Valve's Destinations is the best and worst of VR
Bucket list on fast-forward
Valve's Destinations [official site], a workshop/gallery designed to enable us to experience detailed recreations of real or fictional places in virtual reality, was released into early access last Summer. This is the first time I've used it in earnest - partly because I wasn't able to maintain the floorspace needed for a full Vive setup, partly because the shine so rapidly came off VR once the initial awe had faded. I've finally pushed enough furniture into the stairwell to be able to give it a go. It's both exactly what VR needs and all the technology's disappointments focused into one place.

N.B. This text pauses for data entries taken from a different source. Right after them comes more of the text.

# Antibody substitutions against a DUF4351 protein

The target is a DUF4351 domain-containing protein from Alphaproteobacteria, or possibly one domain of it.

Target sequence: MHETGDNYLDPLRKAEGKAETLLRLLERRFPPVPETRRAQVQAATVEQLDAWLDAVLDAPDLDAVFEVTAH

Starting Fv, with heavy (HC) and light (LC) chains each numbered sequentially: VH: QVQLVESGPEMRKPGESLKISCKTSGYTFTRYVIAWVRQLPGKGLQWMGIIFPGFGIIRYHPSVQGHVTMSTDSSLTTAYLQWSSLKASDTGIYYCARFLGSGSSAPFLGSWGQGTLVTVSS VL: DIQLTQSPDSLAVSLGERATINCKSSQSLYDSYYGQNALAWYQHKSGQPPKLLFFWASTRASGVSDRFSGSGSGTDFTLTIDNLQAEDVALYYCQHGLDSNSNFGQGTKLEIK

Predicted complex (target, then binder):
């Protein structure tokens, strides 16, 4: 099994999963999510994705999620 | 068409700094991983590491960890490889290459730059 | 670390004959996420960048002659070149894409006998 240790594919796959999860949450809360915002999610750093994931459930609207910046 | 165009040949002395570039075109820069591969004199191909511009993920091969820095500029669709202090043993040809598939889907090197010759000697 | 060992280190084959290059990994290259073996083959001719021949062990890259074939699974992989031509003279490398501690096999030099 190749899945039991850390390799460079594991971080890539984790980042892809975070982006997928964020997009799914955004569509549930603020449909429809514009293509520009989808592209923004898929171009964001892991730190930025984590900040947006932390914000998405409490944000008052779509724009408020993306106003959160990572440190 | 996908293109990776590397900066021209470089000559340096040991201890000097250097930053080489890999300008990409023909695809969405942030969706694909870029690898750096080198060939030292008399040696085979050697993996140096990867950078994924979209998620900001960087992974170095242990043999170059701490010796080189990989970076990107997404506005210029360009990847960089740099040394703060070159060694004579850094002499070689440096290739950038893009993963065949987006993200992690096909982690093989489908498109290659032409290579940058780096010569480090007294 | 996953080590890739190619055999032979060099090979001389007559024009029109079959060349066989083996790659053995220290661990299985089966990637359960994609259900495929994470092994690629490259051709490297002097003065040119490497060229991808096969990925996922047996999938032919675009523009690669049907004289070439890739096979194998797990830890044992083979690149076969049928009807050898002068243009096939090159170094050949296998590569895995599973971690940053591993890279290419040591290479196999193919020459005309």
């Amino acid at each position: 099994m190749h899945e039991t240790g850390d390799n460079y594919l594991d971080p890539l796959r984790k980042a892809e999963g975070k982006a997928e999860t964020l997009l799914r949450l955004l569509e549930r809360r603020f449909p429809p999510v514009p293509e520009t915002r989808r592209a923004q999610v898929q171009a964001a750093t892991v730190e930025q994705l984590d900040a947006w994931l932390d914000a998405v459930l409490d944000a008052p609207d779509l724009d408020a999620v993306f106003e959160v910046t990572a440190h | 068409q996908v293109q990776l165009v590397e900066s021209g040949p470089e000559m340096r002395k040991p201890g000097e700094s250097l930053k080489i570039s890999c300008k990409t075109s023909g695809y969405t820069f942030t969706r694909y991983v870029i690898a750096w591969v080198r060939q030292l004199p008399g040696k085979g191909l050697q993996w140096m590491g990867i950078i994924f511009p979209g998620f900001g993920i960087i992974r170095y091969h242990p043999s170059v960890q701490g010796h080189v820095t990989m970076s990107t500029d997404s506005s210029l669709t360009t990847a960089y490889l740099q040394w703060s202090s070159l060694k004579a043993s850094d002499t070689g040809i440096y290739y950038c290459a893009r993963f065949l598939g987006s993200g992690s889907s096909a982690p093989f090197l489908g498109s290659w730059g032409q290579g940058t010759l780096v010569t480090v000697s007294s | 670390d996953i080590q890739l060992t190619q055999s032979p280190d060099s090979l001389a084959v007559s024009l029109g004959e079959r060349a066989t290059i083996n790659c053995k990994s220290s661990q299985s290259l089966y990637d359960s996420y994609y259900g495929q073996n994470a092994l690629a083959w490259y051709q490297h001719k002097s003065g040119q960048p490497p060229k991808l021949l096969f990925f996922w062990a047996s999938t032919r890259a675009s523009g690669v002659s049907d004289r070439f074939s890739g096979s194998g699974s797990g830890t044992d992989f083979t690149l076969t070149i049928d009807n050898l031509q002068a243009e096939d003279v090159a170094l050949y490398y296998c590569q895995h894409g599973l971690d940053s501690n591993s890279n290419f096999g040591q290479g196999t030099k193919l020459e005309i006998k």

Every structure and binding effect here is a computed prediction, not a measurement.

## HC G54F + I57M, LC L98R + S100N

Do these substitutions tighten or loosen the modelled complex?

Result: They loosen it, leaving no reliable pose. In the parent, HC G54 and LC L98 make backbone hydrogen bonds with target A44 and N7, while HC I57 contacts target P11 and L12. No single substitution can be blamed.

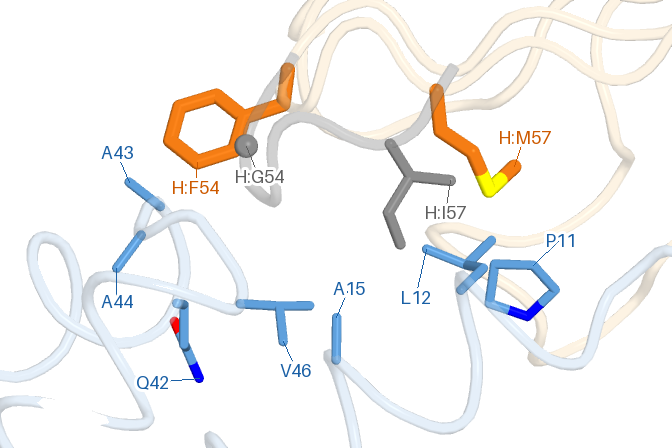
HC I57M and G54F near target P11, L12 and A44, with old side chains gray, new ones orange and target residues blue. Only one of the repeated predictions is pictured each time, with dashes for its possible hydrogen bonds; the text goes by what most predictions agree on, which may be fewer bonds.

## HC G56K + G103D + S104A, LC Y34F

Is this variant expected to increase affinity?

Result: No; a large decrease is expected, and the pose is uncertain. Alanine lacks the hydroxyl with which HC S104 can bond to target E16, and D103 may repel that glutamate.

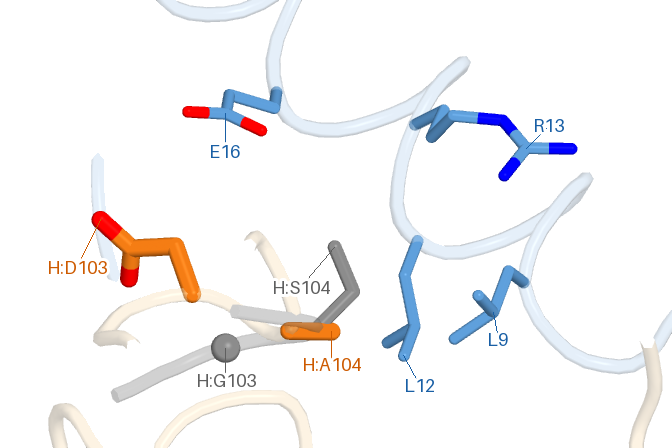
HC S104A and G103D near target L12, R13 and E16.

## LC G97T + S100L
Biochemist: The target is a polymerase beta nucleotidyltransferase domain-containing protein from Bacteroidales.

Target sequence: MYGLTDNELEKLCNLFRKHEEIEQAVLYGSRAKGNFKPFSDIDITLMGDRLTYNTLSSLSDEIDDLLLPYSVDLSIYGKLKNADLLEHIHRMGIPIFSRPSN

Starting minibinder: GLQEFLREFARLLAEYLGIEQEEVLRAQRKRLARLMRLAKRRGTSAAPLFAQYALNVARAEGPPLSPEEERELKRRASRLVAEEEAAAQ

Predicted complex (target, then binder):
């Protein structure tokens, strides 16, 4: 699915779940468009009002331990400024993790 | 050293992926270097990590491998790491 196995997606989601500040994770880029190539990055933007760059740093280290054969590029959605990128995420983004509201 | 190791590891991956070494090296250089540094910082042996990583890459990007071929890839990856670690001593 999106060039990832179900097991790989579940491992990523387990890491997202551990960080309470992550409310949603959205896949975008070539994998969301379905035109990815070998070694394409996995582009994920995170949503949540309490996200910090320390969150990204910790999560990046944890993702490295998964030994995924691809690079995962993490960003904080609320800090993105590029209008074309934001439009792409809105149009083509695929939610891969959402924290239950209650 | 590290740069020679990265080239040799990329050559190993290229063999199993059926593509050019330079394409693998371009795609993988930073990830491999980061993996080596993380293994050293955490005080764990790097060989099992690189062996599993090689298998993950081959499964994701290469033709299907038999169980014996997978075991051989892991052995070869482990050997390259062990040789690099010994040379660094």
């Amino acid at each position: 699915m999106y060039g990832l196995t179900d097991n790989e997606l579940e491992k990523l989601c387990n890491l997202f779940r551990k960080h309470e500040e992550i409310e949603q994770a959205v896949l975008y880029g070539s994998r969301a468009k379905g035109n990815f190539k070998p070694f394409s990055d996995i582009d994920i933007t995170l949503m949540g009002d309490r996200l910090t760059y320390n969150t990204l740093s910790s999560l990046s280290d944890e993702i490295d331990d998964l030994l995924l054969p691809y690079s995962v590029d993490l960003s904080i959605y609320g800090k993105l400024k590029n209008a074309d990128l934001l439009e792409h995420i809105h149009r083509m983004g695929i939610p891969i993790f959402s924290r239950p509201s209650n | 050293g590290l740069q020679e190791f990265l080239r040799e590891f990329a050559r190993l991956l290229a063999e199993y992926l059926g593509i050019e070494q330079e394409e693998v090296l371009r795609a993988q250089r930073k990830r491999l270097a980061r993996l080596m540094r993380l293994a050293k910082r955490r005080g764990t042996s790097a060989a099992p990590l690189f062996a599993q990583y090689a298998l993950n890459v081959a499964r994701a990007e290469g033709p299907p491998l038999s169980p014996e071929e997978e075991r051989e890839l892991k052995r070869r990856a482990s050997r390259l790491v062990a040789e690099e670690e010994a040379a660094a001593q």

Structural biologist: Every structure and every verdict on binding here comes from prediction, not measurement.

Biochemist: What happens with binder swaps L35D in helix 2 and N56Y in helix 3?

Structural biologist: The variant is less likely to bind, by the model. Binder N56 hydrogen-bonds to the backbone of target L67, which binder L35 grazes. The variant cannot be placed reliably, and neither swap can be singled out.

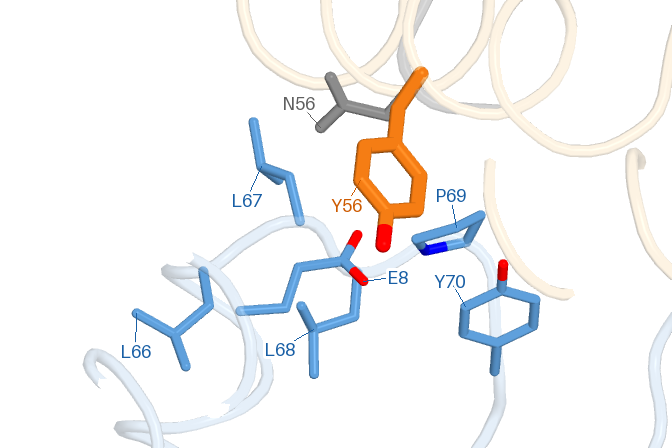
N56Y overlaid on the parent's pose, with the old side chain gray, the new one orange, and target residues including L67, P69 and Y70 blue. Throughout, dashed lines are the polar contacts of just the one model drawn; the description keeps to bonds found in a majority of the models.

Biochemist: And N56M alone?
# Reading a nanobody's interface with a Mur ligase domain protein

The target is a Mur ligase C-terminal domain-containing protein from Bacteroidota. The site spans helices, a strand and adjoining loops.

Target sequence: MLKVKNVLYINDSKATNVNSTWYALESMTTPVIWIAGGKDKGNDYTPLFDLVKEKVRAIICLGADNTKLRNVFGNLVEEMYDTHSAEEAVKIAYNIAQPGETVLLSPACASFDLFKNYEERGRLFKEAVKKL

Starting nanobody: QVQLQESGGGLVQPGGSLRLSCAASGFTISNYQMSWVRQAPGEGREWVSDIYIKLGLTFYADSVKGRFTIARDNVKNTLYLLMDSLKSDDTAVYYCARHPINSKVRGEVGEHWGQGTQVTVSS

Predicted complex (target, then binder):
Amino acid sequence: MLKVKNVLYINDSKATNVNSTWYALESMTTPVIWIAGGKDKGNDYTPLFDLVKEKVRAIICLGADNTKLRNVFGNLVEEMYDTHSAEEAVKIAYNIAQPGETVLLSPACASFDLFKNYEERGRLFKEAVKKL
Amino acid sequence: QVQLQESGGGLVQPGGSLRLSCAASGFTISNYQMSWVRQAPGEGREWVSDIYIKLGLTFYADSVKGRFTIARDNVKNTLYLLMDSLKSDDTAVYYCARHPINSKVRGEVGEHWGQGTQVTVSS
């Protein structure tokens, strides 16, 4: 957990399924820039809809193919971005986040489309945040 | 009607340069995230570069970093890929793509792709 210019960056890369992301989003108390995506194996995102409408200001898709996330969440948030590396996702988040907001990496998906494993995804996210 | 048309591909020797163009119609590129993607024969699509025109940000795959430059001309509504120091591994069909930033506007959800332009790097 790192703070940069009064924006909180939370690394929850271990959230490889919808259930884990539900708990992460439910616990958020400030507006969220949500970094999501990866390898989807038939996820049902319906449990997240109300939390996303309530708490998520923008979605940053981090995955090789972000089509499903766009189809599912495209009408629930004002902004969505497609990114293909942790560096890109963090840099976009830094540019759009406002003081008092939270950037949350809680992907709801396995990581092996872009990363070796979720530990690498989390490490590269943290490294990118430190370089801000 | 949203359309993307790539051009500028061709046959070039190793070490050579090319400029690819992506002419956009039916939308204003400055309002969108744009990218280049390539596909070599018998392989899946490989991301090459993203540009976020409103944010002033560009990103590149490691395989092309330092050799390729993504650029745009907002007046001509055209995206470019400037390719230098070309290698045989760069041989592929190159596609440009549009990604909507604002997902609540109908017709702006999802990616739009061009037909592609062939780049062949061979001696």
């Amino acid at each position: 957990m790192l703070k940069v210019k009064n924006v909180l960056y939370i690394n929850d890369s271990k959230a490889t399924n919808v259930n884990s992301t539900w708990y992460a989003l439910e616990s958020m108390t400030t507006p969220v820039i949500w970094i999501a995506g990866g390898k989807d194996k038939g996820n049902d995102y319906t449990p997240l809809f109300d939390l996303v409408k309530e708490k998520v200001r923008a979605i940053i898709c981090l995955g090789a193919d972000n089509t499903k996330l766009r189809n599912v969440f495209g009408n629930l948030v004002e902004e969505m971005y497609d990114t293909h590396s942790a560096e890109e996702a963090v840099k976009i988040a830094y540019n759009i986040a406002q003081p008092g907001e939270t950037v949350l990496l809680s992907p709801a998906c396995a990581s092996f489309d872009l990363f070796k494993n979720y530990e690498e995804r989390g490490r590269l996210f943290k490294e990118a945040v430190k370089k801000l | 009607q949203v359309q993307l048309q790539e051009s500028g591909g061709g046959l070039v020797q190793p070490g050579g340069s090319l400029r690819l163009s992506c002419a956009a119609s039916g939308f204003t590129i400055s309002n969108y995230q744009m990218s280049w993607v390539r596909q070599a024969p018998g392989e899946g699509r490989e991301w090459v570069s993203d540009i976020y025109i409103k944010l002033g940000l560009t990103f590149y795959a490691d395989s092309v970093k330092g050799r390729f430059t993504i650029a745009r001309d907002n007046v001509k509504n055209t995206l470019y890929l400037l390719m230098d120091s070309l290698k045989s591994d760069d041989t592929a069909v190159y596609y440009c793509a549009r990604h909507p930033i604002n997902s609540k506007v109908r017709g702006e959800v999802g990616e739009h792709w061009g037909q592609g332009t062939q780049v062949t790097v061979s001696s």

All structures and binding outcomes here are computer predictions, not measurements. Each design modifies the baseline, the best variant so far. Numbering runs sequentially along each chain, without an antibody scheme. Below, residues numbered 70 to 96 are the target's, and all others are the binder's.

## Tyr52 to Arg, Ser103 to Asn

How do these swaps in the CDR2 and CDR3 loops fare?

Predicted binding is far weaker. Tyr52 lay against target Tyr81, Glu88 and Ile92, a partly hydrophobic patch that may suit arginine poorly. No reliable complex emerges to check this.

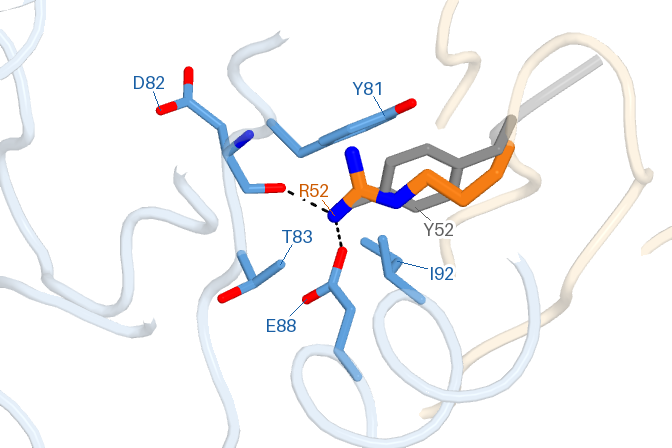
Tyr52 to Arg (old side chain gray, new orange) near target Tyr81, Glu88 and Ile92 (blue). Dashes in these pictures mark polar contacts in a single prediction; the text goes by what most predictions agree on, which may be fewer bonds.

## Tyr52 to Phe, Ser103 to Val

Destinations is an ideal Steam application in many ways - it's plugged directly into the Steam Workshop, and an optional accompanying editor enables smarter folk than I to create a theoretically endless roster of 'rooms' for end-usery-types to goggle at. The base game/application is effectively a gallery picker, from where you pick your 'Destination' of choice and, if you so wish, a few basic physical props to use within it. Interface-wise, it's smart and intuitive, and there's no issue with choosing anything from inside your headset, with your motion controllers of choice in your hands.
The killer twist - in theory - is multiplayer support. You find somewhere to go on your blinkered holiday and drag a few mates in there with you. A hangout in an unreal place - or a meticulously-recreated real place, depending on your preferences.
A couple of years ago, before the Vive had been released and only a select few had been able to try devkits, a friend of mine breathlessly told me about the demo he'd tried, and said 'this time next year, you and I are going to be in our Vives, drinking beers on the Riviera.' Destinations didn't exist then, but it is pretty much what he had in mind. And it's also exactly what I what I suspected the reality would be like.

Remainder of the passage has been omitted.